Demi currently has 700 paid subscribers (which he said were acquired organically through social networks), and the plan is to gradually grow moderated chef-led groups when the app launches; the company will add between three and five chefs a week for the first few months. At the moment, 100% of the monthly fees go to the chefs. However, once Demi launches the app, the startup will be taking a percentage cut that covers the transaction fee and business costs. The company has yet to decide what that fee will be.
Natasha Pickowicz, pastry chef and host of Never Ending Salon on Demi, told Modern Retail that “the pandemic has narrowed the distance between the kitchen and diner, and the food world is opening up.” Pickowicz’s group consists of nearly 200 paying members, all of who get access to the shared baking techniques, dessert inspiration and photos. Pickowicz, who just started working on a cookbook, said that aside from the financial gains, the Demi interactions act as an inspiration for recipes. “It’s helped me think about the type of baker who’d want to buy and use my recipes,” she said.
Meanwhile, The Industry Collective, a newly-launched organization that connects professionals in the spirits business, comprises 40 experts from across the beverage and hospitality sectors. The group matches mixologists with communications professionals, influencers, sommeliers and media members from publications like Food & Wine. It’s also building a list of clients across beverage, e-commerce, technology, VC and DTC industries.
Founder Taylor Foxman said that she created the collective as a vehicle to collaborate and problem solve during the pandemic. The pandemic, she said, forced more well-known bartenders and mixologists — as well as those who didn’t have national renown — to rethink their individual business opportunities. That’s where resources provided by The Industry Collective come in. One of the collective’s perks, for example, is introductions with beverage brands to work on long- and short-term contracted projects. The collective also works with bartenders and experts on copywriting and content development deals.
In the coming year, The Industry Collective plans to organically scale up brand partnerships with brands and grow its roster of businesses and beverage professionals. Current partner clients include cocktail kit service Sourced Craft Cocktails and alcohol delivery app Bottlecapps.
Pamela Wiznitzer, a New York mixologist and beverage program director, had to pause many of her seasonal contracts. To make up for lost revenue, she’s been offering a virtual bartending class. She has taught cocktail classes for nearly eight years; “I’m not new to this,” she said. But the digital part is certainly a new dimension. Wiznitzer is currently a member of The Industry Collective — and said the group has provided an added resource for marketing and future branded deals.
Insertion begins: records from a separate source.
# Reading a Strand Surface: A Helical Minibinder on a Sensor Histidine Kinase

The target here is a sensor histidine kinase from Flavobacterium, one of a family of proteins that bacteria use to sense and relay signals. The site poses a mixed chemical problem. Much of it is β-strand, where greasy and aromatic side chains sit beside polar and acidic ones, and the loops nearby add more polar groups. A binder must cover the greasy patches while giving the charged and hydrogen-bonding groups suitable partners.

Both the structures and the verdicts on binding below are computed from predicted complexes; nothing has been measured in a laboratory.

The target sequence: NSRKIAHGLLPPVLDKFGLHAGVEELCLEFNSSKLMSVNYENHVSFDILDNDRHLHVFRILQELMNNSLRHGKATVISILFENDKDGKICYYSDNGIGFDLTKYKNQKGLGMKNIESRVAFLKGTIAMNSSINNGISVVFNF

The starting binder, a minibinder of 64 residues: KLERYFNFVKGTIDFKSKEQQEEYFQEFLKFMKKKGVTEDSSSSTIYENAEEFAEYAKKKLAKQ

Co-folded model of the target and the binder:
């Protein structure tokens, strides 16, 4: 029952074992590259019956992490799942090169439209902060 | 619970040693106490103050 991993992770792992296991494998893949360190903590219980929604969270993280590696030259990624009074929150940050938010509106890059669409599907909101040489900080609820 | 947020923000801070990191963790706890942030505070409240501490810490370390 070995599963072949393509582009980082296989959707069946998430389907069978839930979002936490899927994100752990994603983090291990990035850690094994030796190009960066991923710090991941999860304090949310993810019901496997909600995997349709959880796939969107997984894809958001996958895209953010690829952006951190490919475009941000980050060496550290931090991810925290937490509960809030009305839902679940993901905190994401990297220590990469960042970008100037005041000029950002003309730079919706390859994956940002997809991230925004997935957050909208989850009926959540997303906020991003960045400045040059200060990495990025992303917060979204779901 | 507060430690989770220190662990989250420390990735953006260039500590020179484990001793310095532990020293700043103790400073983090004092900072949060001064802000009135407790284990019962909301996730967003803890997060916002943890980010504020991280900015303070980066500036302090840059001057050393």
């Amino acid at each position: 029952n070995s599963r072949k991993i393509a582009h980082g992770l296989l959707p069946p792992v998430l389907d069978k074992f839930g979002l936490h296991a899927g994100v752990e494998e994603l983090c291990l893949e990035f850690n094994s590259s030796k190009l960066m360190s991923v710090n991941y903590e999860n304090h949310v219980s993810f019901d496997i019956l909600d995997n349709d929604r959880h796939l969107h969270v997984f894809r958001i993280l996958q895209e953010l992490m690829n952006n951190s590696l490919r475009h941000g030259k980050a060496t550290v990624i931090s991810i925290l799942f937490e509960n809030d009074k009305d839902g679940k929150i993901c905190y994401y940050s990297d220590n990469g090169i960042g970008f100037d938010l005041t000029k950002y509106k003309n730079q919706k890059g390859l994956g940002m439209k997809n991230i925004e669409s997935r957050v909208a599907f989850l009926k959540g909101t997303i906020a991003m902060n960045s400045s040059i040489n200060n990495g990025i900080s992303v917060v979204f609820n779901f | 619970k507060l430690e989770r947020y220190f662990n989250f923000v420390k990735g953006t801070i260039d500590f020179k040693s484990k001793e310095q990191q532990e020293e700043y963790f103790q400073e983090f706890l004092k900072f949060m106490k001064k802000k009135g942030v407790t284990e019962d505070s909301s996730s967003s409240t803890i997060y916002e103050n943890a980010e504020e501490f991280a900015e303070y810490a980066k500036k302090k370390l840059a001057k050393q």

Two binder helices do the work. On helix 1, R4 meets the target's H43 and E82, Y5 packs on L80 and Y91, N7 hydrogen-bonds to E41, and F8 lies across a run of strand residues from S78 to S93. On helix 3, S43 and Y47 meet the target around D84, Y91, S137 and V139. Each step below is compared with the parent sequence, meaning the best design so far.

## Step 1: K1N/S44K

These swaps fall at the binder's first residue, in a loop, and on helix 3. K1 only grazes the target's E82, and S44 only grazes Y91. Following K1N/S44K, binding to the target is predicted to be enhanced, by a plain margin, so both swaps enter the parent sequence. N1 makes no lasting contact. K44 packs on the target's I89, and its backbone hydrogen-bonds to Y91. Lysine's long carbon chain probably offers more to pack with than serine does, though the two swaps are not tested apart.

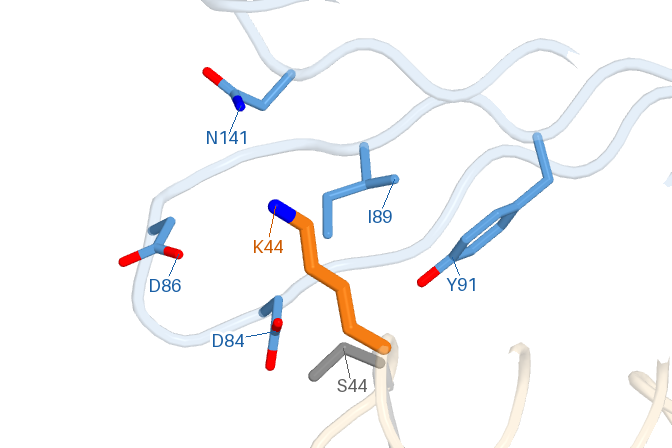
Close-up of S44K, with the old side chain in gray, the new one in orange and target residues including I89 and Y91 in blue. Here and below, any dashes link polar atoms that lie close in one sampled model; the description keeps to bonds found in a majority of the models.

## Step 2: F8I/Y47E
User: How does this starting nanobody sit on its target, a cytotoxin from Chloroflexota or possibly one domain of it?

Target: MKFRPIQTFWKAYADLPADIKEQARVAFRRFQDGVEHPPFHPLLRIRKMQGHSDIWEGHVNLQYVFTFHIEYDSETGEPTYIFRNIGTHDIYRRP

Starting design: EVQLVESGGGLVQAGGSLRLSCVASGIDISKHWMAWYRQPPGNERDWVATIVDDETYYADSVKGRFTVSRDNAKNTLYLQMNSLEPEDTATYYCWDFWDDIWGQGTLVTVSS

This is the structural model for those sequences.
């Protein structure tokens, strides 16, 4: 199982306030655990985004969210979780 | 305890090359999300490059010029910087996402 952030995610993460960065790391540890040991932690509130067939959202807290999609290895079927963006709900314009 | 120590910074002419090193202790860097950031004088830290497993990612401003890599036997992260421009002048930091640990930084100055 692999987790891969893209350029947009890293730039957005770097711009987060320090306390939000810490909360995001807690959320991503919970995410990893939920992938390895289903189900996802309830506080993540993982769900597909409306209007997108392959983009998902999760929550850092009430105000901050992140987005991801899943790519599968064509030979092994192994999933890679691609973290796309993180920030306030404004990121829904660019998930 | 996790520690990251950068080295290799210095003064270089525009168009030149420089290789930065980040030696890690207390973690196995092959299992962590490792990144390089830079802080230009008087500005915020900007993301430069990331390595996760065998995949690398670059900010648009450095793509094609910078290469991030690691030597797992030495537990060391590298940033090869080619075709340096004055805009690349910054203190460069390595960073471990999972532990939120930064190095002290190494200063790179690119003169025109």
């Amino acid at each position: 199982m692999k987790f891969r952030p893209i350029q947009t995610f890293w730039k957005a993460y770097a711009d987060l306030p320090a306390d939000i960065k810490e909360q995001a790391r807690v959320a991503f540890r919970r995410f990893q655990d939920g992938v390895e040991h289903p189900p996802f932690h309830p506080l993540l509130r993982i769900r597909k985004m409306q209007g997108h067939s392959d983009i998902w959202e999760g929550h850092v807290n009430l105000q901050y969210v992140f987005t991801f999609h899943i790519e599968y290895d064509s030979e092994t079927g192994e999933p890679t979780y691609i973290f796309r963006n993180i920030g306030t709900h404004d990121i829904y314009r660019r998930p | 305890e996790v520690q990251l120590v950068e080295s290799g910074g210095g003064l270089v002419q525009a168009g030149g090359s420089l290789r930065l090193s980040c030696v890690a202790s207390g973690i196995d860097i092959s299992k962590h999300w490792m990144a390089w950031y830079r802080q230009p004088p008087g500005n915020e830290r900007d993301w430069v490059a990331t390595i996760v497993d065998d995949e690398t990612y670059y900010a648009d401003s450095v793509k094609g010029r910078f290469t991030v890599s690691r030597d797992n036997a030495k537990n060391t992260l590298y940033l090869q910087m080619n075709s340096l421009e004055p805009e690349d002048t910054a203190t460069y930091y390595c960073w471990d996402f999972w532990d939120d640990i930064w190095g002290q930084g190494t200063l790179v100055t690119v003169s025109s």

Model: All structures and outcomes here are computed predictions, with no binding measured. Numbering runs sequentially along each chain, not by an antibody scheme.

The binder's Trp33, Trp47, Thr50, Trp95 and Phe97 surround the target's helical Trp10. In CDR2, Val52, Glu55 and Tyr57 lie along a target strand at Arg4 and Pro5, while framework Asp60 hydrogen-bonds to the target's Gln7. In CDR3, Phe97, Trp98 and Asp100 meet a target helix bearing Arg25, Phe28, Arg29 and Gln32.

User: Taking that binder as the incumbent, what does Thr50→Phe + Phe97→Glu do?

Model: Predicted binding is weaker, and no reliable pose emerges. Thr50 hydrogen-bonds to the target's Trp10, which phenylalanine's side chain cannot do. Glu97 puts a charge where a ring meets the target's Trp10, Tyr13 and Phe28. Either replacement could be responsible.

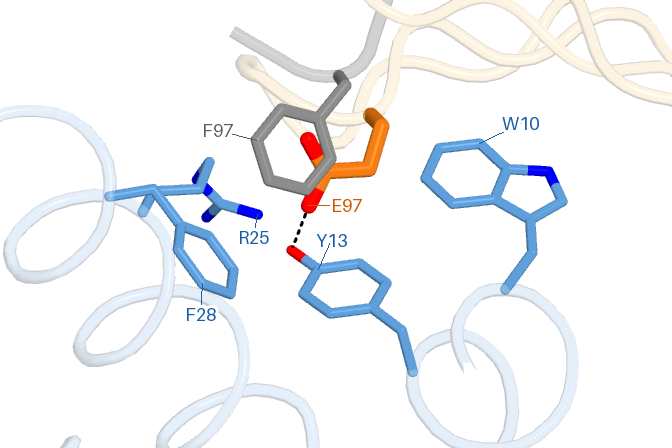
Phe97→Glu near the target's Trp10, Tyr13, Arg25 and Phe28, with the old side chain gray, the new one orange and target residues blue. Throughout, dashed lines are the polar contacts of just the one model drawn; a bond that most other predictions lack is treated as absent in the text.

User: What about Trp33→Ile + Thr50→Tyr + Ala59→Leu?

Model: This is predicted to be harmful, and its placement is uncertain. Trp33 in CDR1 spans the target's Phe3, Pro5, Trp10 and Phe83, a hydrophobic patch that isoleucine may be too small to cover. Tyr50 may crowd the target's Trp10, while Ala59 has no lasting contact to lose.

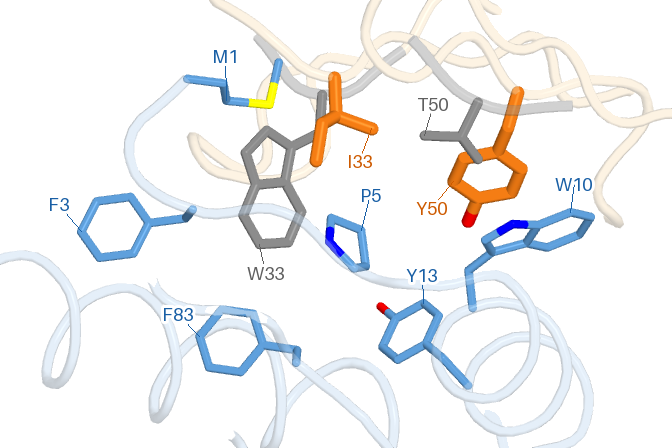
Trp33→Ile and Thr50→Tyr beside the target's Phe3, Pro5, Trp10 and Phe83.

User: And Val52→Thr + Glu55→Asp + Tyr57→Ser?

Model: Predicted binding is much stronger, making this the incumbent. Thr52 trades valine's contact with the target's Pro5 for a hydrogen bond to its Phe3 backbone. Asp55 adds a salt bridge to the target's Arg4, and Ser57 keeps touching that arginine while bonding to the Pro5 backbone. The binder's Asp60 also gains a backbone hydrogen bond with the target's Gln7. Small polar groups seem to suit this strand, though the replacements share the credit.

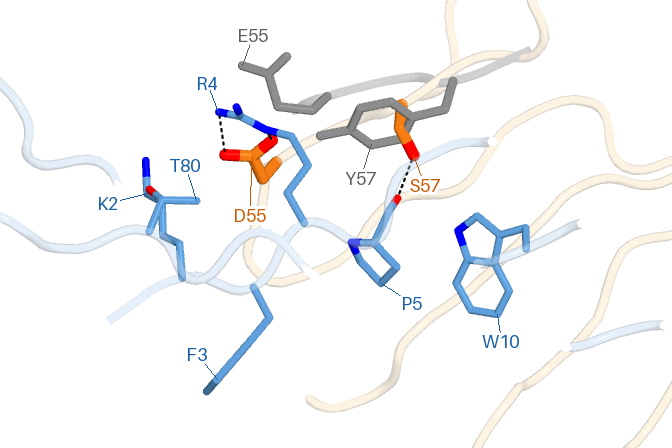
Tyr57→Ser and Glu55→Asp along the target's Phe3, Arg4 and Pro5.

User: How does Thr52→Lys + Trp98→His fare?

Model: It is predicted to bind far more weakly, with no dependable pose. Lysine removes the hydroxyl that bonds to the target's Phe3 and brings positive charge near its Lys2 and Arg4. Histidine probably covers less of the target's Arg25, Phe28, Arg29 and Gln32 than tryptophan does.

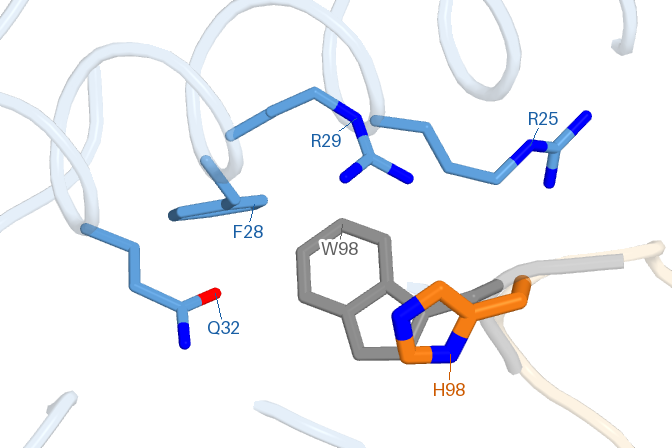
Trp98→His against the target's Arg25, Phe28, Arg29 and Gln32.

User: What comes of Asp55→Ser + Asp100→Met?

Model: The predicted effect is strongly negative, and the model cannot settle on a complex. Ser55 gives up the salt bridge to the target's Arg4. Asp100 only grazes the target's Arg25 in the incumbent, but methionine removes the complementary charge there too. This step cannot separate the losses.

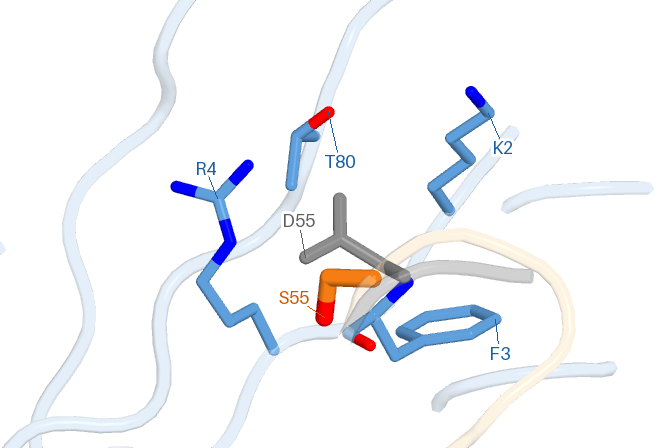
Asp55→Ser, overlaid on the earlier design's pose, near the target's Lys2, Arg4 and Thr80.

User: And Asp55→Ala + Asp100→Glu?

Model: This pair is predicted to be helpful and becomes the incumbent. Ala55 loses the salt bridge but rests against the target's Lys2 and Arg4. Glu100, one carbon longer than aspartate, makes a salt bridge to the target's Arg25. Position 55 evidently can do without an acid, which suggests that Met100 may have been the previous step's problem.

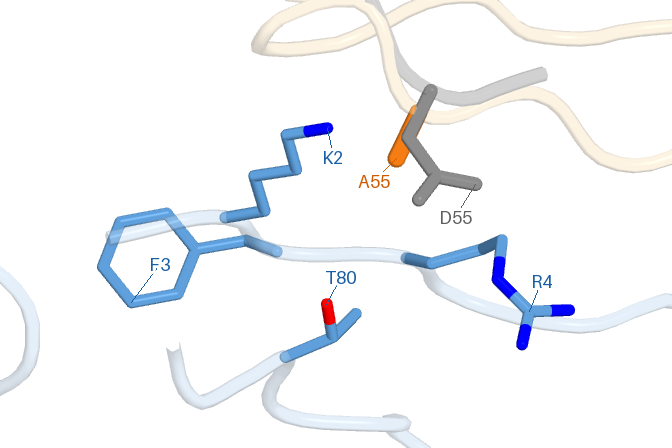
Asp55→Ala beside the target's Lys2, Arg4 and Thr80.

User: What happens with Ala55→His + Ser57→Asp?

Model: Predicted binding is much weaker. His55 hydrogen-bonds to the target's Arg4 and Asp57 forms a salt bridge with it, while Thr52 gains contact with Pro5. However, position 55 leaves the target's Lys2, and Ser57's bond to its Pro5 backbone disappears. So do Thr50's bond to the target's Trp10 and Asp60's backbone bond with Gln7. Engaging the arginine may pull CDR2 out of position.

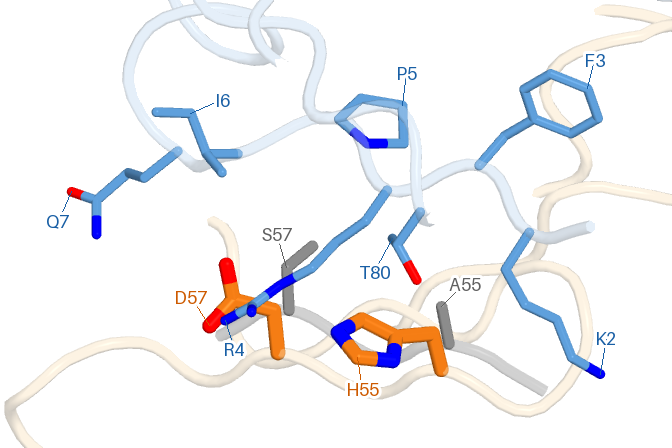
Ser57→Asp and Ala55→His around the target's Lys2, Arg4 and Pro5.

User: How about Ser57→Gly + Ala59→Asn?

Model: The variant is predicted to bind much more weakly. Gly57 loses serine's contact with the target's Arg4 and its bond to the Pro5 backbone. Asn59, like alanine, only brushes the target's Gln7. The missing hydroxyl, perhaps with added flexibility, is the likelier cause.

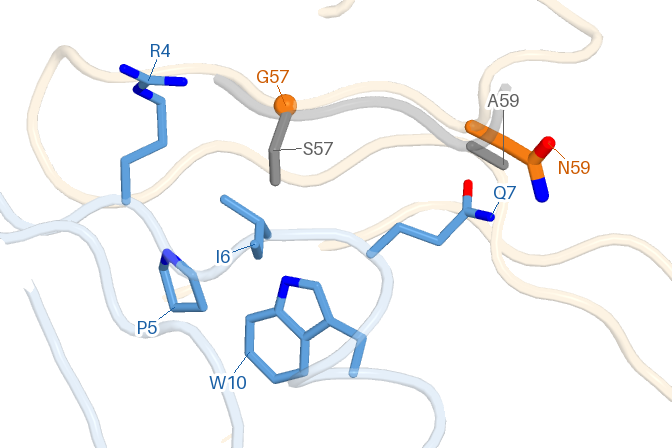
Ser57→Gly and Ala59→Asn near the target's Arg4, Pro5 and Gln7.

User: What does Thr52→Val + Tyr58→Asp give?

“With so many new consumers interested in at-home mixology, there’s an influx of demand for our services,” Wiznitzer. She’s grown her online business with her online classes, as well as, corporate seminars and gatherings as a big revenue driver.
The question remains whether these new revenue streams will last post-pandemic. In Wiznitzer’s eyes, these virtual programs have legs. Daily bar-going habits in particular, she explained, have often been hand in hand with office culture. As many companies remain remote, she reasoned, business district bars that normally thrive on happy hours may have to rethink their businesses.
While many people are chomping at the bit to get back into bars and restaurants, Wiznitzer said a hybrid virtual-on premise model is likely to shake out. “It’s an exciting time to diversify our income sources and introduce consumers to a different face of the industry,” she said.